◆ WHAT IS BEING ASKED ◆
Please give the lines below again exactly as they stand, from the one that contains "A: Yes, predicted recognition" up to and including the one that contains "Ile20Lys with target Glu19, Thr20 and Arg23.", leaving all pictures out.

** DATA TO EXAMINE follows **

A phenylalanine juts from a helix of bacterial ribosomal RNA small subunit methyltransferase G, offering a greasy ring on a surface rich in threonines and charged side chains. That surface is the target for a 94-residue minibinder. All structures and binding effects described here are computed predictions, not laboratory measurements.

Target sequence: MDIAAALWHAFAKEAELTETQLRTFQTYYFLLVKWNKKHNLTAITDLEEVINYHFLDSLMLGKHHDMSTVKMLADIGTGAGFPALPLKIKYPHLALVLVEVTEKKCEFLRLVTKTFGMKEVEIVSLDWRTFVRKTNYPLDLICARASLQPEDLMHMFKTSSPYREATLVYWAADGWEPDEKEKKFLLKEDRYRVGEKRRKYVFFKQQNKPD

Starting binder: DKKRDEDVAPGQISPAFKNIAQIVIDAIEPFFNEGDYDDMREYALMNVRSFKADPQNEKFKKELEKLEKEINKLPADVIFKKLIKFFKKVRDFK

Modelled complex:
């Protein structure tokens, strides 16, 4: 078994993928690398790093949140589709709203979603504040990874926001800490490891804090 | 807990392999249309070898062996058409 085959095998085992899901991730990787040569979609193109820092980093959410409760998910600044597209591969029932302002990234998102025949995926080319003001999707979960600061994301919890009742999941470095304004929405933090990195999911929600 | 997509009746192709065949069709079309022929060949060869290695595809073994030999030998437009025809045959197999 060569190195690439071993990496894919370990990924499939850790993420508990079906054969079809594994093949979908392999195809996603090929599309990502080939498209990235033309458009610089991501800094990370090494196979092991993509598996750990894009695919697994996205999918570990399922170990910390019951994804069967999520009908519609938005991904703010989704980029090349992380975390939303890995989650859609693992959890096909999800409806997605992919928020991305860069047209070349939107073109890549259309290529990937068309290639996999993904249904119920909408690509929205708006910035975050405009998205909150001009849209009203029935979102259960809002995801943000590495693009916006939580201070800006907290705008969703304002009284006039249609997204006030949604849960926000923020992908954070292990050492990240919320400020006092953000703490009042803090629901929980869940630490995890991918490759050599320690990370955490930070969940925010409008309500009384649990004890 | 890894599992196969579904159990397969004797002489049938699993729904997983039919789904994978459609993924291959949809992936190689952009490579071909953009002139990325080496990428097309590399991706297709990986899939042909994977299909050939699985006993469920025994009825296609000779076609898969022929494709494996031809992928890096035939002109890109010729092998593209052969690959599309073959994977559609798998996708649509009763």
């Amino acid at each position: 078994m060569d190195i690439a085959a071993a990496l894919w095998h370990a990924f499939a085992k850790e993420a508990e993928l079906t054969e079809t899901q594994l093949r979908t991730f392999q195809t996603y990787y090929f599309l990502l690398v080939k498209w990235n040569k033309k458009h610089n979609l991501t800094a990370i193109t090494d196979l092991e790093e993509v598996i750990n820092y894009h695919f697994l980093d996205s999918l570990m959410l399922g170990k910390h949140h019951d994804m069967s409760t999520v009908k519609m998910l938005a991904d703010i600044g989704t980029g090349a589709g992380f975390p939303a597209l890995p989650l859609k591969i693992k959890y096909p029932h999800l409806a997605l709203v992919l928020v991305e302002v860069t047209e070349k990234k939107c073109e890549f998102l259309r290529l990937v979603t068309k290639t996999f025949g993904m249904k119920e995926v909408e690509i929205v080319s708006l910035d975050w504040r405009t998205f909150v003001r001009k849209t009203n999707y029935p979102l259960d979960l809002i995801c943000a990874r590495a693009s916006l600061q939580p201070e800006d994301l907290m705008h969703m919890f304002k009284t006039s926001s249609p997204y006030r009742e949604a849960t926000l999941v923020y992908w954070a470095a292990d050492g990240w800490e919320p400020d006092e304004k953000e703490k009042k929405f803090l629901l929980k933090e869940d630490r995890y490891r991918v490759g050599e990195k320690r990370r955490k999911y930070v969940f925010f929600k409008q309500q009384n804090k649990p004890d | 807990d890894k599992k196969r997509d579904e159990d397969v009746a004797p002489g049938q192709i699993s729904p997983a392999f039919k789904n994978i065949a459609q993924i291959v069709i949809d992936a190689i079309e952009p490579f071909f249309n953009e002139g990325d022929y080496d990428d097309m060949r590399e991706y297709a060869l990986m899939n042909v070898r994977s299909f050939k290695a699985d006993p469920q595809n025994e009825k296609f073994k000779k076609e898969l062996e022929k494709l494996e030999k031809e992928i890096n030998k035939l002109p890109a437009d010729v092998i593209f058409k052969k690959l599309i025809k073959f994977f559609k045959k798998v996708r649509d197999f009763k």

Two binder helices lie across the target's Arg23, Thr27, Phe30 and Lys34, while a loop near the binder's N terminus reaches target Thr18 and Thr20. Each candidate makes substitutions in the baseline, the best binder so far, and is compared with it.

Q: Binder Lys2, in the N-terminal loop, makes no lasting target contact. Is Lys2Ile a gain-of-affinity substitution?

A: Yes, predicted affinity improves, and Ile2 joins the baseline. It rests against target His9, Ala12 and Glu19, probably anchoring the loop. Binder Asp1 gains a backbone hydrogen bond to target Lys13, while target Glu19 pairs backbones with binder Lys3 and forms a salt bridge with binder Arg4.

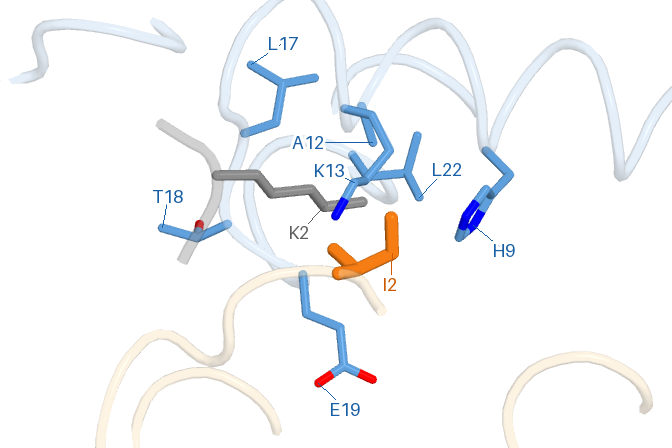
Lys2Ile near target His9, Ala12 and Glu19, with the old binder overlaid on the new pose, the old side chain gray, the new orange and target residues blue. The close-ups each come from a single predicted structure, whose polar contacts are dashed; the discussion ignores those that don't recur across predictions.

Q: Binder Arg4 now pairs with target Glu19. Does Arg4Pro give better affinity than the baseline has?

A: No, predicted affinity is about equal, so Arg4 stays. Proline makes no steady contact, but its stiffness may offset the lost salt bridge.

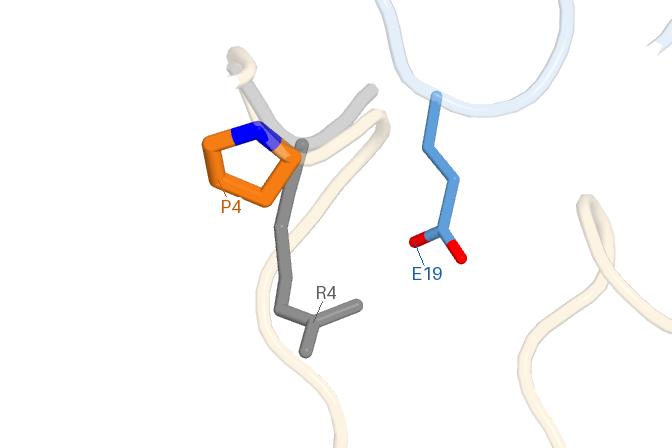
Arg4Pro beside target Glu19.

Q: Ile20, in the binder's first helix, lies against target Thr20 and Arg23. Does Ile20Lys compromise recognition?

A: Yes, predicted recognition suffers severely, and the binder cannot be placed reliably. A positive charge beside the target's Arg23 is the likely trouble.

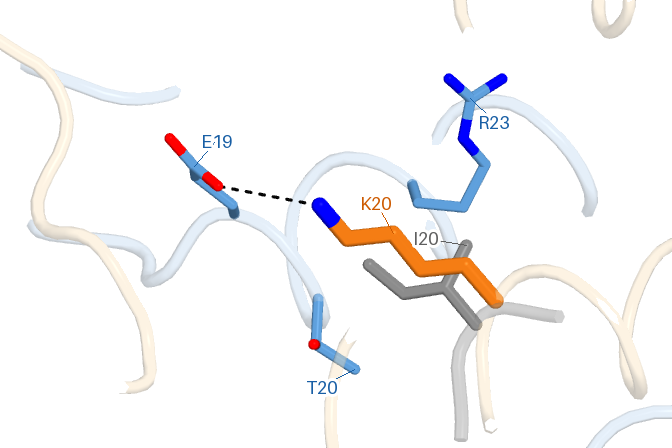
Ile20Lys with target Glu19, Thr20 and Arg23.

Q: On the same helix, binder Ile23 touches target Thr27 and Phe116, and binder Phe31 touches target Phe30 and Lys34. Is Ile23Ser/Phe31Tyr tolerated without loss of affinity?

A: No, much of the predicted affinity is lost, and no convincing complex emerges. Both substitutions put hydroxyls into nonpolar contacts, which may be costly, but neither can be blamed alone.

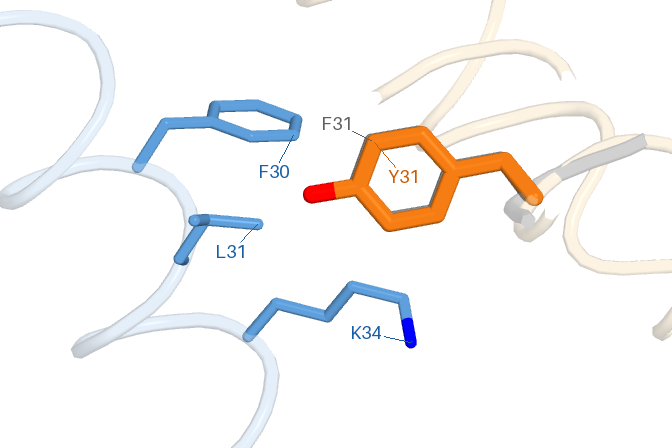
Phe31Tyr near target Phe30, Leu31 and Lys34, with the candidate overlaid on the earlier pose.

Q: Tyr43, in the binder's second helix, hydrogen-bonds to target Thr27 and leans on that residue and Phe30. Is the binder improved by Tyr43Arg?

** End of DATA TO EXAMINE **

◆ TASK SOLUTION ◆
A: Yes, predicted recognition suffers severely, and the binder cannot be placed reliably. A positive charge beside the target's Arg23 is the likely trouble.

Ile20Lys with target Glu19, Thr20 and Arg23.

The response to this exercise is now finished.